▸ **Problem statement**:
In the listing below, the lines starting at the line with "The first variant" and ending at the line with "H:p.Ser52Thr and H:p.Ser55Gly beside" are to be output verbatim. Images stay out of the copy.
*** Begin section ***
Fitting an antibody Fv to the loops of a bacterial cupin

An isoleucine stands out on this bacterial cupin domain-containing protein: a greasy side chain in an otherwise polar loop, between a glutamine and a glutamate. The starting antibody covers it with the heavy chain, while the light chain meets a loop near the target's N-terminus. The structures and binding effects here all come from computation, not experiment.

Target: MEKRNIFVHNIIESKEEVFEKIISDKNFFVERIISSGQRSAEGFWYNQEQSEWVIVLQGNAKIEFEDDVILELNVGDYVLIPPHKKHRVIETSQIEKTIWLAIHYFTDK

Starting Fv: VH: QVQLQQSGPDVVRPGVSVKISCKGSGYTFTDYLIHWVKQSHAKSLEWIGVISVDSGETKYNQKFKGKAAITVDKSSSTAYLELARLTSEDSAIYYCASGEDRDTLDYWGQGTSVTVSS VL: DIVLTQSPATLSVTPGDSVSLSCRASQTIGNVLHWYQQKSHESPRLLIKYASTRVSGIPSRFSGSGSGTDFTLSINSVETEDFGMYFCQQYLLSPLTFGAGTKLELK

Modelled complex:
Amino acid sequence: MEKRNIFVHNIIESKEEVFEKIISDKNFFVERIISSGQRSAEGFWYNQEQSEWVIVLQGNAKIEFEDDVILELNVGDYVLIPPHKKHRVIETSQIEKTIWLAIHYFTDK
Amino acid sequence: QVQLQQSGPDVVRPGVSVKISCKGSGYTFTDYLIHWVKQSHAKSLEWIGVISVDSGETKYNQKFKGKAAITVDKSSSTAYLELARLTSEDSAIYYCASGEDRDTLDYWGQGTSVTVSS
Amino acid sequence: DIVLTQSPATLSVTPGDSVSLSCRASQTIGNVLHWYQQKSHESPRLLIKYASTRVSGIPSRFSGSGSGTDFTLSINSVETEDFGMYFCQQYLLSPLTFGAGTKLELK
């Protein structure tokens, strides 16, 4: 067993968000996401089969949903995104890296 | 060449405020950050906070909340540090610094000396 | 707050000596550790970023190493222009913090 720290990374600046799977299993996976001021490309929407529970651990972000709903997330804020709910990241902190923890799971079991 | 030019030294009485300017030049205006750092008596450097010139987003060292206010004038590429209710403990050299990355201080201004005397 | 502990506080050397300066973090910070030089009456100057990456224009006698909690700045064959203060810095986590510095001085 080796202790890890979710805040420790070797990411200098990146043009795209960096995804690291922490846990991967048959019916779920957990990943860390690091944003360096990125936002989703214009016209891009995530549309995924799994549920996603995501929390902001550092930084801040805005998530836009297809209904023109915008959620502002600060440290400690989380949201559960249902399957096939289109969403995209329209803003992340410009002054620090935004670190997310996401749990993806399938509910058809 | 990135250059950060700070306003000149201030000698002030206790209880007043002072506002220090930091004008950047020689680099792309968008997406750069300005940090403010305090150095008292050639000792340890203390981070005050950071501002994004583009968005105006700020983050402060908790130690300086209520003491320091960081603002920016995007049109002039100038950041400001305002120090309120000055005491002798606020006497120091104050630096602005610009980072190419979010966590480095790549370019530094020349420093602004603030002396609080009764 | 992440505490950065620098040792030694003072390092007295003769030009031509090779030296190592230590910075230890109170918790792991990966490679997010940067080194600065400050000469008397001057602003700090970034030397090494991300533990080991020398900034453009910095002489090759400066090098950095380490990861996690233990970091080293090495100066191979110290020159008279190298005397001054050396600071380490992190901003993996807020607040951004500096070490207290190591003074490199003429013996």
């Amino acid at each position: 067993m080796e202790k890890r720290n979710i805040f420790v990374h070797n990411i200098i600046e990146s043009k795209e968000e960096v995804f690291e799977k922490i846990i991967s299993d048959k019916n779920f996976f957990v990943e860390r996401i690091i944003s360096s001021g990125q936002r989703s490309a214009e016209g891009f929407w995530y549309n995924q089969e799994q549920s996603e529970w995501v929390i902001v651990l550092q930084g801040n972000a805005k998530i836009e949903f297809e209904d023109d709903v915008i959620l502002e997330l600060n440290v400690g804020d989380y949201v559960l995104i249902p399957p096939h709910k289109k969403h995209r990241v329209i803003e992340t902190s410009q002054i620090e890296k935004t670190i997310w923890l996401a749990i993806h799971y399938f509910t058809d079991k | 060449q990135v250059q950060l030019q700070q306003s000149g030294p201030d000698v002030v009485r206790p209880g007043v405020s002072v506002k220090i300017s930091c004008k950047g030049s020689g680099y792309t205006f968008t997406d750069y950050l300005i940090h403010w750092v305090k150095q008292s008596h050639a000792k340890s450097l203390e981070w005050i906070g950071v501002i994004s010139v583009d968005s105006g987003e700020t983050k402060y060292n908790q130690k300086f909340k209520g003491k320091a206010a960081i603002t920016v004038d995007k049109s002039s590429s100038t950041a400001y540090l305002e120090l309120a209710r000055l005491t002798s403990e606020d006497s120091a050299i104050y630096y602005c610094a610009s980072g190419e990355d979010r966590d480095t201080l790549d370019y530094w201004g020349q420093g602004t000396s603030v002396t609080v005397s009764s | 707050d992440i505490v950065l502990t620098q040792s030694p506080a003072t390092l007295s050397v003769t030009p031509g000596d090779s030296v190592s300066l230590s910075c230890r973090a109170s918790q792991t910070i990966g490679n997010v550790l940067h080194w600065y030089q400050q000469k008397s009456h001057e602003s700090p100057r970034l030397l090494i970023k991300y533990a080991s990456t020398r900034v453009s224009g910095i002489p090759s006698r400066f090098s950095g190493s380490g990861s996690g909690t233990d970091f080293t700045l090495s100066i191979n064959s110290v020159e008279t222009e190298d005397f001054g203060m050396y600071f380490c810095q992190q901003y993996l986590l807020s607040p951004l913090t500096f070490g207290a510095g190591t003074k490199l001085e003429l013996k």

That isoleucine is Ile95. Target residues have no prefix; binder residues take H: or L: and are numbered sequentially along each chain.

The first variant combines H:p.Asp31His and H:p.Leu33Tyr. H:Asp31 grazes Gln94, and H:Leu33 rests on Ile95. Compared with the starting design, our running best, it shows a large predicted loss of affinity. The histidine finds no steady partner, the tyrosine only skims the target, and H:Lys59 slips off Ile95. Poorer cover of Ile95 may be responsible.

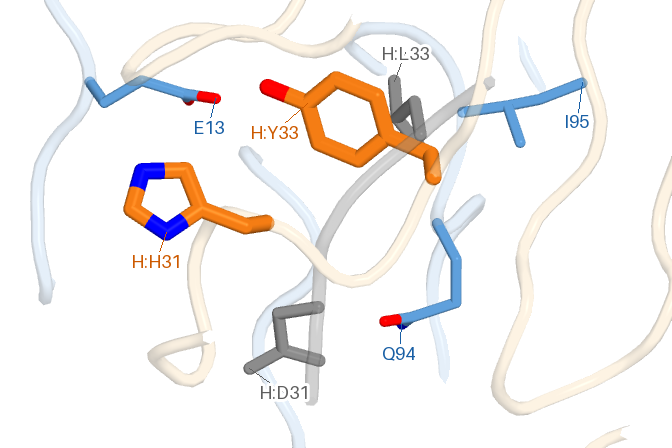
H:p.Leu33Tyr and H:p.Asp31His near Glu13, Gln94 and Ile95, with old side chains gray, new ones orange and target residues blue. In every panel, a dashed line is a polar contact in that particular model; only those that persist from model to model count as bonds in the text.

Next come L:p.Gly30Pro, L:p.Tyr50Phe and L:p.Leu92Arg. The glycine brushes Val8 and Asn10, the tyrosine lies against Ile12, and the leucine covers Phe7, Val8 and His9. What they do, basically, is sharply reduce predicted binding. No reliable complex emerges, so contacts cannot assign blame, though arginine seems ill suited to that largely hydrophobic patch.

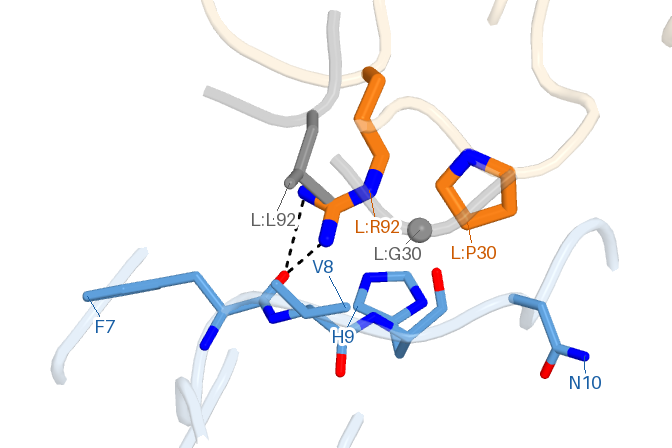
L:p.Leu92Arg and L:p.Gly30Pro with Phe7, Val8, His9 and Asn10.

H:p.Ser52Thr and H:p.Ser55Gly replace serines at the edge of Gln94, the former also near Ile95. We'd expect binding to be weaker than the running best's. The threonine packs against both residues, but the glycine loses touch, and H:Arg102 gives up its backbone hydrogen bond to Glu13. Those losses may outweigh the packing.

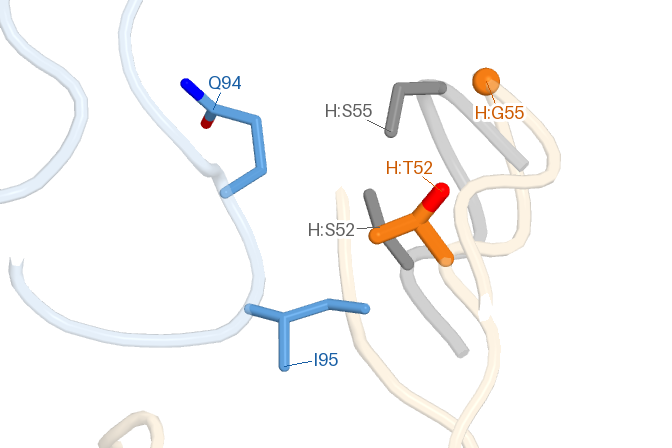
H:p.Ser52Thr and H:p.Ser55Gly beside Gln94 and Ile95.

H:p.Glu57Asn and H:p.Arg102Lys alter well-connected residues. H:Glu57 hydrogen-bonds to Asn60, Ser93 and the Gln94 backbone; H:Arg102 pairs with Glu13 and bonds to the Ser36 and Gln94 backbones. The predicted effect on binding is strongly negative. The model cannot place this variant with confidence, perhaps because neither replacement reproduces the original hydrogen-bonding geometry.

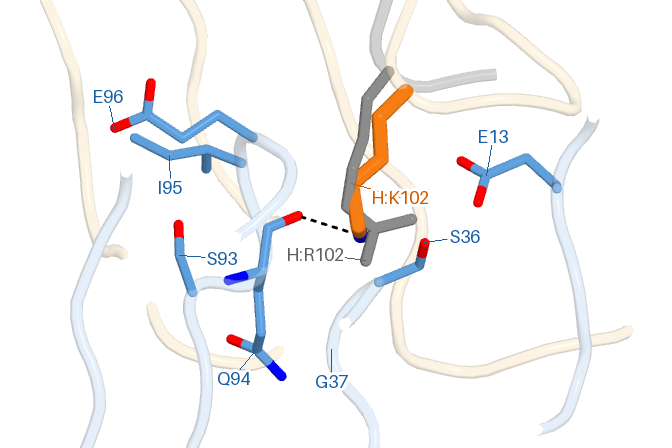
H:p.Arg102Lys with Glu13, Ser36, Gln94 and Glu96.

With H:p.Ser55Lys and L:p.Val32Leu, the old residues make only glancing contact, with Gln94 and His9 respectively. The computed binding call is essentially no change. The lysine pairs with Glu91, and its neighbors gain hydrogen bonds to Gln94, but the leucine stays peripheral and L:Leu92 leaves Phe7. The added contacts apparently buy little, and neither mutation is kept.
*** End section ***
▸ **Answer space**:
The first variant combines H:p.Asp31His and H:p.Leu33Tyr. H:Asp31 grazes Gln94, and H:Leu33 rests on Ile95. Compared with the starting design, our running best, it shows a large predicted loss of affinity. The histidine finds no steady partner, the tyrosine only skims the target, and H:Lys59 slips off Ile95. Poorer cover of Ile95 may be responsible.

H:p.Leu33Tyr and H:p.Asp31His near Glu13, Gln94 and Ile95, with old side chains gray, new ones orange and target residues blue. In every panel, a dashed line is a polar contact in that particular model; only those that persist from model to model count as bonds in the text.

Next come L:p.Gly30Pro, L:p.Tyr50Phe and L:p.Leu92Arg. The glycine brushes Val8 and Asn10, the tyrosine lies against Ile12, and the leucine covers Phe7, Val8 and His9. What they do, basically, is sharply reduce predicted binding. No reliable complex emerges, so contacts cannot assign blame, though arginine seems ill suited to that largely hydrophobic patch.

L:p.Leu92Arg and L:p.Gly30Pro with Phe7, Val8, His9 and Asn10.

H:p.Ser52Thr and H:p.Ser55Gly replace serines at the edge of Gln94, the former also near Ile95. We'd expect binding to be weaker than the running best's. The threonine packs against both residues, but the glycine loses touch, and H:Arg102 gives up its backbone hydrogen bond to Glu13. Those losses may outweigh the packing.

H:p.Ser52Thr and H:p.Ser55Gly beside Gln94 and Ile95.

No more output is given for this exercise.